> **ASSIGNMENT**: An exact, complete copy of the lines below is the expected answer.

> **EXERCISE DATA**:
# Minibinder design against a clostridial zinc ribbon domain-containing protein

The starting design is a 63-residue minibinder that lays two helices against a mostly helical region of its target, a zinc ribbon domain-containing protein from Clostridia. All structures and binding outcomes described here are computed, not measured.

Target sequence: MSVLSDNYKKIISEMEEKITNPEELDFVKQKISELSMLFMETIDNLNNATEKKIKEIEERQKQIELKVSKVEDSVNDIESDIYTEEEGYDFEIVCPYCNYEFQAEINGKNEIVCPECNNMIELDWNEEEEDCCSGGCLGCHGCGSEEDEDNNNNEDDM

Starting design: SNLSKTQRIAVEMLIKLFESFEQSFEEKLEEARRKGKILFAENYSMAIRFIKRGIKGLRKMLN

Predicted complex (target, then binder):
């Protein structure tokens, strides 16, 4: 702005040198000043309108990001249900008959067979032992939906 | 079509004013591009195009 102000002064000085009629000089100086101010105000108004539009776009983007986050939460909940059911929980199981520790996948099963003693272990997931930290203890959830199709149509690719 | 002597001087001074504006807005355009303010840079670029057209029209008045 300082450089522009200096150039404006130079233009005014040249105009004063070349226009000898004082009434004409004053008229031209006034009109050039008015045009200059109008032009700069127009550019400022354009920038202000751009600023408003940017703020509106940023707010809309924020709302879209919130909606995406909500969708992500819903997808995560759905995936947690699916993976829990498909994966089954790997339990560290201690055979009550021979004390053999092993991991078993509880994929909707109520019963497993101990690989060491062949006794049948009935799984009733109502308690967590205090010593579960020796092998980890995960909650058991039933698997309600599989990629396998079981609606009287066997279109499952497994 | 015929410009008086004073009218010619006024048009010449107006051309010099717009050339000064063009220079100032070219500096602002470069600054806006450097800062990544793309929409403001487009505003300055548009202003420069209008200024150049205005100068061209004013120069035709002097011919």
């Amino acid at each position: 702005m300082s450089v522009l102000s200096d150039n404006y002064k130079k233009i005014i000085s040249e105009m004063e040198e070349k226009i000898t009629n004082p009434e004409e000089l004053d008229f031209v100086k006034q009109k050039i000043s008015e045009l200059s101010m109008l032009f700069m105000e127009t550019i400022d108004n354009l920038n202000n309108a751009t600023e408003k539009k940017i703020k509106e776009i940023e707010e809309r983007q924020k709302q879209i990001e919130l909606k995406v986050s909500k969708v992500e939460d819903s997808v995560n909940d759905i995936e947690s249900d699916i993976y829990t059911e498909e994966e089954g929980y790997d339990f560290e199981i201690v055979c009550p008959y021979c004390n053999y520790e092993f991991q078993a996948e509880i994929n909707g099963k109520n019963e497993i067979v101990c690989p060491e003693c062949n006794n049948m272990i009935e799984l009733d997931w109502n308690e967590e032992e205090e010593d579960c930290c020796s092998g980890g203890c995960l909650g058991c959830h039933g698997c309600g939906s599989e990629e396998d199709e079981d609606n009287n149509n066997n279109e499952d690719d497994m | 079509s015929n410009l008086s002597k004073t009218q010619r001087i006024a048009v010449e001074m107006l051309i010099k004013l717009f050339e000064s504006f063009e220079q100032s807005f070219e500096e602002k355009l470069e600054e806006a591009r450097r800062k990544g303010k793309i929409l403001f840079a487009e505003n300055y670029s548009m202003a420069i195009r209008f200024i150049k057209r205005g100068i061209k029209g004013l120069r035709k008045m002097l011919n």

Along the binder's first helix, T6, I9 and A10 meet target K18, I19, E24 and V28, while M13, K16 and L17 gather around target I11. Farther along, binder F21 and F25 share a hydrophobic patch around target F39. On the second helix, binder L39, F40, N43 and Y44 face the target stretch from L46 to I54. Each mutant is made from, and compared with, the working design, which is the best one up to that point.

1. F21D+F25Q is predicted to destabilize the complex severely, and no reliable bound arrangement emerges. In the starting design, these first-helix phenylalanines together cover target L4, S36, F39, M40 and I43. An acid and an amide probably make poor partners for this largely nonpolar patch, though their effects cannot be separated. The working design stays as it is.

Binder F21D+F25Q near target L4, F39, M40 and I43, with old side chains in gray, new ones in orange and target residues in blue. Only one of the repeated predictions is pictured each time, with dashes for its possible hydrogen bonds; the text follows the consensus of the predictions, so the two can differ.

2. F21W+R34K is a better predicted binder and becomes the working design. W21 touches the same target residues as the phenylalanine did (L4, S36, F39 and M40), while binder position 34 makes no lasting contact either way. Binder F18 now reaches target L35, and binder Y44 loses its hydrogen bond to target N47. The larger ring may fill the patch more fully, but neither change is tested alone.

> **EXERCISE RESULT**:
# Minibinder design against a clostridial zinc ribbon domain-containing protein

The starting design is a 63-residue minibinder that lays two helices against a mostly helical region of its target, a zinc ribbon domain-containing protein from Clostridia. All structures and binding outcomes described here are computed, not measured.

Target sequence: MSVLSDNYKKIISEMEEKITNPEELDFVKQKISELSMLFMETIDNLNNATEKKIKEIEERQKQIELKVSKVEDSVNDIESDIYTEEEGYDFEIVCPYCNYEFQAEINGKNEIVCPECNNMIELDWNEEEEDCCSGGCLGCHGCGSEEDEDNNNNEDDM

Starting design: SNLSKTQRIAVEMLIKLFESFEQSFEEKLEEARRKGKILFAENYSMAIRFIKRGIKGLRKMLN

Predicted complex (target, then binder):
């Protein structure tokens, strides 16, 4: 702005040198000043309108990001249900008959067979032992939906 | 079509004013591009195009 102000002064000085009629000089100086101010105000108004539009776009983007986050939460909940059911929980199981520790996948099963003693272990997931930290203890959830199709149509690719 | 002597001087001074504006807005355009303010840079670029057209029209008045 300082450089522009200096150039404006130079233009005014040249105009004063070349226009000898004082009434004409004053008229031209006034009109050039008015045009200059109008032009700069127009550019400022354009920038202000751009600023408003940017703020509106940023707010809309924020709302879209919130909606995406909500969708992500819903997808995560759905995936947690699916993976829990498909994966089954790997339990560290201690055979009550021979004390053999092993991991078993509880994929909707109520019963497993101990690989060491062949006794049948009935799984009733109502308690967590205090010593579960020796092998980890995960909650058991039933698997309600599989990629396998079981609606009287066997279109499952497994 | 015929410009008086004073009218010619006024048009010449107006051309010099717009050339000064063009220079100032070219500096602002470069600054806006450097800062990544793309929409403001487009505003300055548009202003420069209008200024150049205005100068061209004013120069035709002097011919």
């Amino acid at each position: 702005m300082s450089v522009l102000s200096d150039n404006y002064k130079k233009i005014i000085s040249e105009m004063e040198e070349k226009i000898t009629n004082p009434e004409e000089l004053d008229f031209v100086k006034q009109k050039i000043s008015e045009l200059s101010m109008l032009f700069m105000e127009t550019i400022d108004n354009l920038n202000n309108a751009t600023e408003k539009k940017i703020k509106e776009i940023e707010e809309r983007q924020k709302q879209i990001e919130l909606k995406v986050s909500k969708v992500e939460d819903s997808v995560n909940d759905i995936e947690s249900d699916i993976y829990t059911e498909e994966e089954g929980y790997d339990f560290e199981i201690v055979c009550p008959y021979c004390n053999y520790e092993f991991q078993a996948e509880i994929n909707g099963k109520n019963e497993i067979v101990c690989p060491e003693c062949n006794n049948m272990i009935e799984l009733d997931w109502n308690e967590e032992e205090e010593d579960c930290c020796s092998g980890g203890c995960l909650g058991c959830h039933g698997c309600g939906s599989e990629e396998d199709e079981d609606n009287n149509n066997n279109e499952d690719d497994m | 079509s015929n410009l008086s002597k004073t009218q010619r001087i006024a048009v010449e001074m107006l051309i010099k004013l717009f050339e000064s504006f063009e220079q100032s807005f070219e500096e602002k355009l470069e600054e806006a591009r450097r800062k990544g303010k793309i929409l403001f840079a487009e505003n300055y670029s548009m202003a420069i195009r209008f200024i150049k057209r205005g100068i061209k029209g004013l120069r035709k008045m002097l011919n």

Along the binder's first helix, T6, I9 and A10 meet target K18, I19, E24 and V28, while M13, K16 and L17 gather around target I11. Farther along, binder F21 and F25 share a hydrophobic patch around target F39. On the second helix, binder L39, F40, N43 and Y44 face the target stretch from L46 to I54. Each mutant is made from, and compared with, the working design, which is the best one up to that point.

1. F21D+F25Q is predicted to destabilize the complex severely, and no reliable bound arrangement emerges. In the starting design, these first-helix phenylalanines together cover target L4, S36, F39, M40 and I43. An acid and an amide probably make poor partners for this largely nonpolar patch, though their effects cannot be separated. The working design stays as it is.

Binder F21D+F25Q near target L4, F39, M40 and I43, with old side chains in gray, new ones in orange and target residues in blue. Only one of the repeated predictions is pictured each time, with dashes for its possible hydrogen bonds; the text follows the consensus of the predictions, so the two can differ.

2. F21W+R34K is a better predicted binder and becomes the working design. W21 touches the same target residues as the phenylalanine did (L4, S36, F39 and M40), while binder position 34 makes no lasting contact either way. Binder F18 now reaches target L35, and binder Y44 loses its hydrogen bond to target N47. The larger ring may fill the patch more fully, but neither change is tested alone.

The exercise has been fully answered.